France's Peuget SA (PUGOY) and Renaut SA (RNLSY) led decliners on the CAC-40, falling 2.6% and 2.2% respectively, while parts supplier Continental AG led Germany's DAX performance index lower with a 3.45% fall. Volkswagen AG (VLKAY) (-1%), BMW AG (BMWYY) (-1.3%) and Daimler AG (DDAIY) (-1%) were also notable decliners on Europe's biggest market. The Stoxx Europe 600 Automobiles & Parts subindex was marked 0.68% lower at 545.91 points.
Britain's FTSE 100 fell 0.5% in the opening 90 minutes of trading with domestically-focused retailers propping up the bottom of the benchmark after consumer confidence in the U.K. fell to the lowest levels since last year's Brexit referendum, according to data published by the polling group YouGov and the Centre for Economics and Business Research.
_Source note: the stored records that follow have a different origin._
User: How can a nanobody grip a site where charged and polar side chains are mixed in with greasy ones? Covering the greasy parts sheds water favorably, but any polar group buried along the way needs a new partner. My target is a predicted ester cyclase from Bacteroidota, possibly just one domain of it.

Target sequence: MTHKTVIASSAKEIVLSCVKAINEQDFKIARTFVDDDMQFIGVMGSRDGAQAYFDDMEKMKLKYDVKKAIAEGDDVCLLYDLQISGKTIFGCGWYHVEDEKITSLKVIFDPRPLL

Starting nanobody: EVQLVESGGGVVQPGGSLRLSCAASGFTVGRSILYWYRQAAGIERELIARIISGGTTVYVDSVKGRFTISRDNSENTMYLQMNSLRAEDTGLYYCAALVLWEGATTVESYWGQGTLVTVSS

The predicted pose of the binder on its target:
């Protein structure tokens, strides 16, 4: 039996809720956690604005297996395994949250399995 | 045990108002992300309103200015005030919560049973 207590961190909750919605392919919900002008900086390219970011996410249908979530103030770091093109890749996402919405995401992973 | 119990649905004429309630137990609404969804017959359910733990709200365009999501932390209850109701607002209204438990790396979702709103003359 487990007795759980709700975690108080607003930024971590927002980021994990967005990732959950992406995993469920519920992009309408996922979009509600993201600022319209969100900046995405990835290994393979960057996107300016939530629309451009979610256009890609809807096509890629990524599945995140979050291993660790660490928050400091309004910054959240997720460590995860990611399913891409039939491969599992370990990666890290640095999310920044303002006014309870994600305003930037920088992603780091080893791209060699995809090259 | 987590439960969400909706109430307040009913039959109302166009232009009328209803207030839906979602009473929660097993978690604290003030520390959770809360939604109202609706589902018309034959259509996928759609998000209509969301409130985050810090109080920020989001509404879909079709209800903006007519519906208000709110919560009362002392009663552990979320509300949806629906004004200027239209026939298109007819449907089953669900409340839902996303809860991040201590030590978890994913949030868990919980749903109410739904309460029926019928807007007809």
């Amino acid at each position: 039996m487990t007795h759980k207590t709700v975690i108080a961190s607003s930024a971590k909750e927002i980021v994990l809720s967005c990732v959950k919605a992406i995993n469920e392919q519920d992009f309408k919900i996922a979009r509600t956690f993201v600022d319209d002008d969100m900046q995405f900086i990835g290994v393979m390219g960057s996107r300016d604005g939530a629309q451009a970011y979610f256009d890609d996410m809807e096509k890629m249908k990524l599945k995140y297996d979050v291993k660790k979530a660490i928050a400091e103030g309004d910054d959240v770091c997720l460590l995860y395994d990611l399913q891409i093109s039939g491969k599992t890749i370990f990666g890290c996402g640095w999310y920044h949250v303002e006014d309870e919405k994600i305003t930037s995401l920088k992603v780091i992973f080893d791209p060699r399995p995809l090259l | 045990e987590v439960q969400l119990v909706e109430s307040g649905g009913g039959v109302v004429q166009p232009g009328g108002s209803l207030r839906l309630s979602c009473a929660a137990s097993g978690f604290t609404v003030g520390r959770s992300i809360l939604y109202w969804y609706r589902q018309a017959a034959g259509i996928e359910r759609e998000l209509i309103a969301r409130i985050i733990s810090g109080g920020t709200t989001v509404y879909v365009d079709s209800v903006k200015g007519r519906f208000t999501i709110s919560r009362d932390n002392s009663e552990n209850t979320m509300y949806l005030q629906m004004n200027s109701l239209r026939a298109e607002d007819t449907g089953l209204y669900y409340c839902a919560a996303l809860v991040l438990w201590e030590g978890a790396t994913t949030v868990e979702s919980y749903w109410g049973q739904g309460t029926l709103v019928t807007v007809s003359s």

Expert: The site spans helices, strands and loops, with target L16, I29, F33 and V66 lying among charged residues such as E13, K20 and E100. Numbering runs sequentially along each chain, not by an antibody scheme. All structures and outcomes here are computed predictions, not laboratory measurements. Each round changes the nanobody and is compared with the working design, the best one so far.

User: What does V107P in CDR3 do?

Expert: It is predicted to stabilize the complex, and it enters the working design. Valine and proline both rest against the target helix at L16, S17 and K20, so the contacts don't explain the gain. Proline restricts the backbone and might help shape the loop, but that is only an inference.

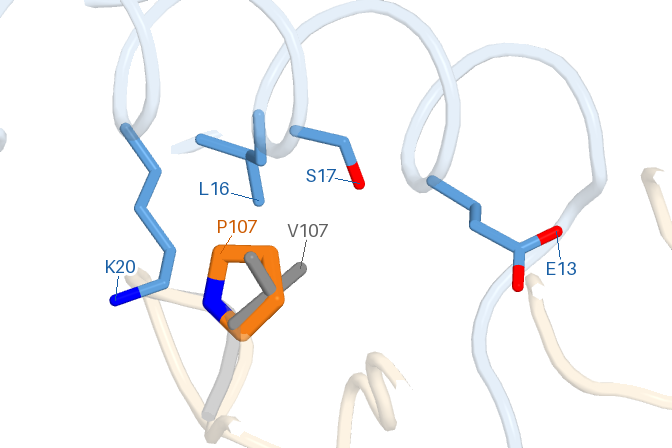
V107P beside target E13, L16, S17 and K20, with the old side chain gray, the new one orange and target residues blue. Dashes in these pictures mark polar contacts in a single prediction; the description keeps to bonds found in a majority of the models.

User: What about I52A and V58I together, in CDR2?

Away from equities, the dollar index, a measure of the greenback's strength against a basket of six global currencies, fell 0.4% to 97.02 in early European trading as investors prepared for a key speech in London from Federal Reserve Chairwoman Janet Yellen.
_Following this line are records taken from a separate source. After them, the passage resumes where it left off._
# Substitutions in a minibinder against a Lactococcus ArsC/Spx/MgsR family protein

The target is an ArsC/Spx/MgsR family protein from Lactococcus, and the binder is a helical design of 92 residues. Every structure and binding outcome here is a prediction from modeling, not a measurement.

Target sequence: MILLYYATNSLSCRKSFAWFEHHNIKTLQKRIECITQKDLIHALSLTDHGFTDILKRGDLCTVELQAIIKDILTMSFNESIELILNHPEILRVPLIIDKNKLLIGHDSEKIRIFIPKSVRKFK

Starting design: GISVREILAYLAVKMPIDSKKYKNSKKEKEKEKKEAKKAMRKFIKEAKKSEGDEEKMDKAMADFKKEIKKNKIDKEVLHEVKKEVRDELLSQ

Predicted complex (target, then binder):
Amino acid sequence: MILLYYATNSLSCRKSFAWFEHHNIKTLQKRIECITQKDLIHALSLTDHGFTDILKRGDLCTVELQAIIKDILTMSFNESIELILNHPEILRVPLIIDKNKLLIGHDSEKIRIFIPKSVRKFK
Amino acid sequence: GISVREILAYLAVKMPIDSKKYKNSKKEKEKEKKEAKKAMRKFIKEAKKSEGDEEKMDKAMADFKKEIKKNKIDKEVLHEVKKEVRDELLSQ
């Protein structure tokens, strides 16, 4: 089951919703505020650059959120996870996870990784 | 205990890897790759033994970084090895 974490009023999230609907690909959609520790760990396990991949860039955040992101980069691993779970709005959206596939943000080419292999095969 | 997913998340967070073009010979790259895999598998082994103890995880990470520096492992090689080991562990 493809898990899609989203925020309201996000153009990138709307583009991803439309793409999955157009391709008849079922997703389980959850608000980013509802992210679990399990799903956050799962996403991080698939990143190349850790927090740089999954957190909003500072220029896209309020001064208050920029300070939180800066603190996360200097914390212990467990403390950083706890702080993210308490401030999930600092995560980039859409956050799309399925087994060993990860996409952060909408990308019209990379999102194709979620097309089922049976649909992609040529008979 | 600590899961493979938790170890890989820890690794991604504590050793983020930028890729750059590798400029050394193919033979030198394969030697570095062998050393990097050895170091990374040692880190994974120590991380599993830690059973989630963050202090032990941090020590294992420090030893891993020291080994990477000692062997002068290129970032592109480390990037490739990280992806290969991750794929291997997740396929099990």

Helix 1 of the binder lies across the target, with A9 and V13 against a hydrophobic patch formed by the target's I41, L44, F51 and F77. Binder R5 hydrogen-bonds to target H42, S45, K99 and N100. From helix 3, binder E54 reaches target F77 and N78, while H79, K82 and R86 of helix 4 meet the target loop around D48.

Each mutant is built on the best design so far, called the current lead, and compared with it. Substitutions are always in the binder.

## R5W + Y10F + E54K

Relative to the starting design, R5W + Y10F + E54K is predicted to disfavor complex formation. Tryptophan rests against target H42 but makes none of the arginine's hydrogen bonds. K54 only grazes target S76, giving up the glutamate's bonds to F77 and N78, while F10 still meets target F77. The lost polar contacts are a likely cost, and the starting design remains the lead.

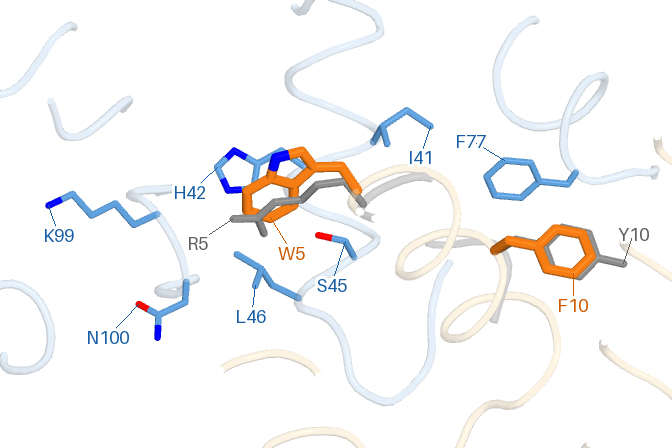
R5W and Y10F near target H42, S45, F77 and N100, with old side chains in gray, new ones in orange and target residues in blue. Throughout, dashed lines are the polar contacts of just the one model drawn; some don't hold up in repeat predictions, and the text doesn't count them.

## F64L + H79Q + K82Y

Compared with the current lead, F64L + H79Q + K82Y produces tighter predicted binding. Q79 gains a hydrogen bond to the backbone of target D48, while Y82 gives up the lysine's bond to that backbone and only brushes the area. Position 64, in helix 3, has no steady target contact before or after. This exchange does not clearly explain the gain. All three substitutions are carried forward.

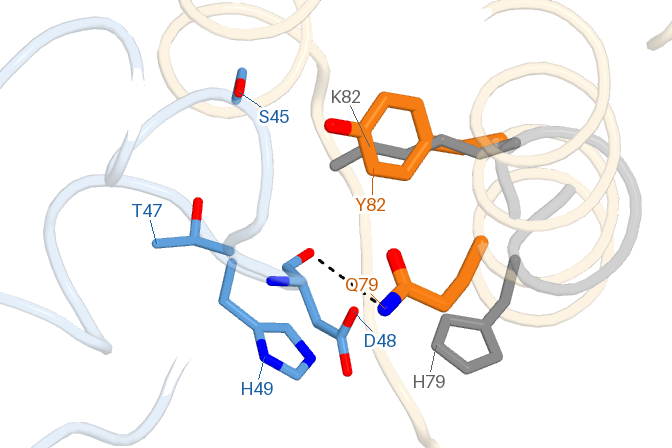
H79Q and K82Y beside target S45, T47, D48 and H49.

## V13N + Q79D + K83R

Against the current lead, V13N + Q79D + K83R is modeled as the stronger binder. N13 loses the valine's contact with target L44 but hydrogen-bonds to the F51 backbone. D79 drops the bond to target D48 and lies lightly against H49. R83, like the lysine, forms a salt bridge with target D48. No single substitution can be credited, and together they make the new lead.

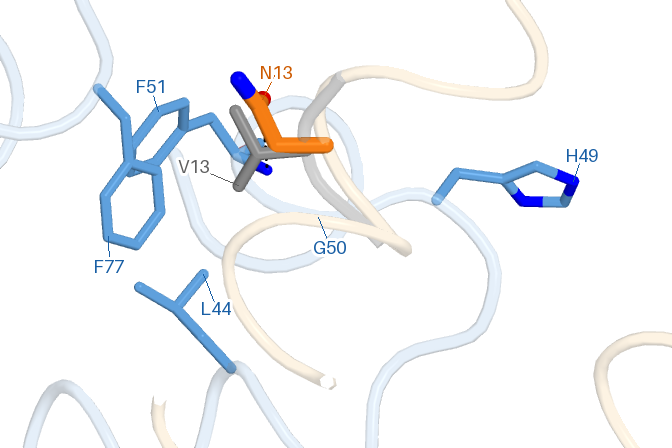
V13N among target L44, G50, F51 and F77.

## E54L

The dollar had edged marginally higher overnight in Asia, changing hands on an index basis at 97.34 despite a rally in U.S. Treasuries during Monday trading as investors adjust to slowing inflation and a pause in the pace of growth in the world's biggest economy.
The Treasury rally pushed the yield gap between 5-year notes and 30-year bonds narrowed to 94.6 basis points, the least since November 2007, suggesting the market is expecting continued interest rate hikes but less-than-expected longer-term growth.
The adjustment sets up an interesting backdrop for Yellen's address at the London Royal Academy, with some investors betting she may signal only one more rate hike between now and the end of the year as Fed officials wait for inflation to stabilise over its 2% target before offering further policy tightening.
However, a speech from Draghi Tuesday in Portugal lifted the euro to its highest level in 10 days after gaining 0.55% against the dollar to 1.1240 after the ECB President said "deflationary forces have been replaced by reflationary ones" in the Eurozone economy.
There is little likelihood of inflation support from crude markets, even with prices rising for a fourth consecutive session in overnight trading, given that consistent U.S. supply increases have offset OPEC's agreed production cuts for most of the first half of this year.
West Texas Intermediate crude futures for August delivery added 0.6% in early European trading to change hands at $43.67 per barrel while Brent contracts for the same month, the global benchmark, were seen 0.75% higher at $46.16 per barrel.
Early indications from U.S. equity futures point to a pullback on Wall Street, with the Dow Jones Industrial Average set to fall 25 points, or 0.11%, at the opening bell, similar slippages priced for the broader S&P 500 and the Nasdaq.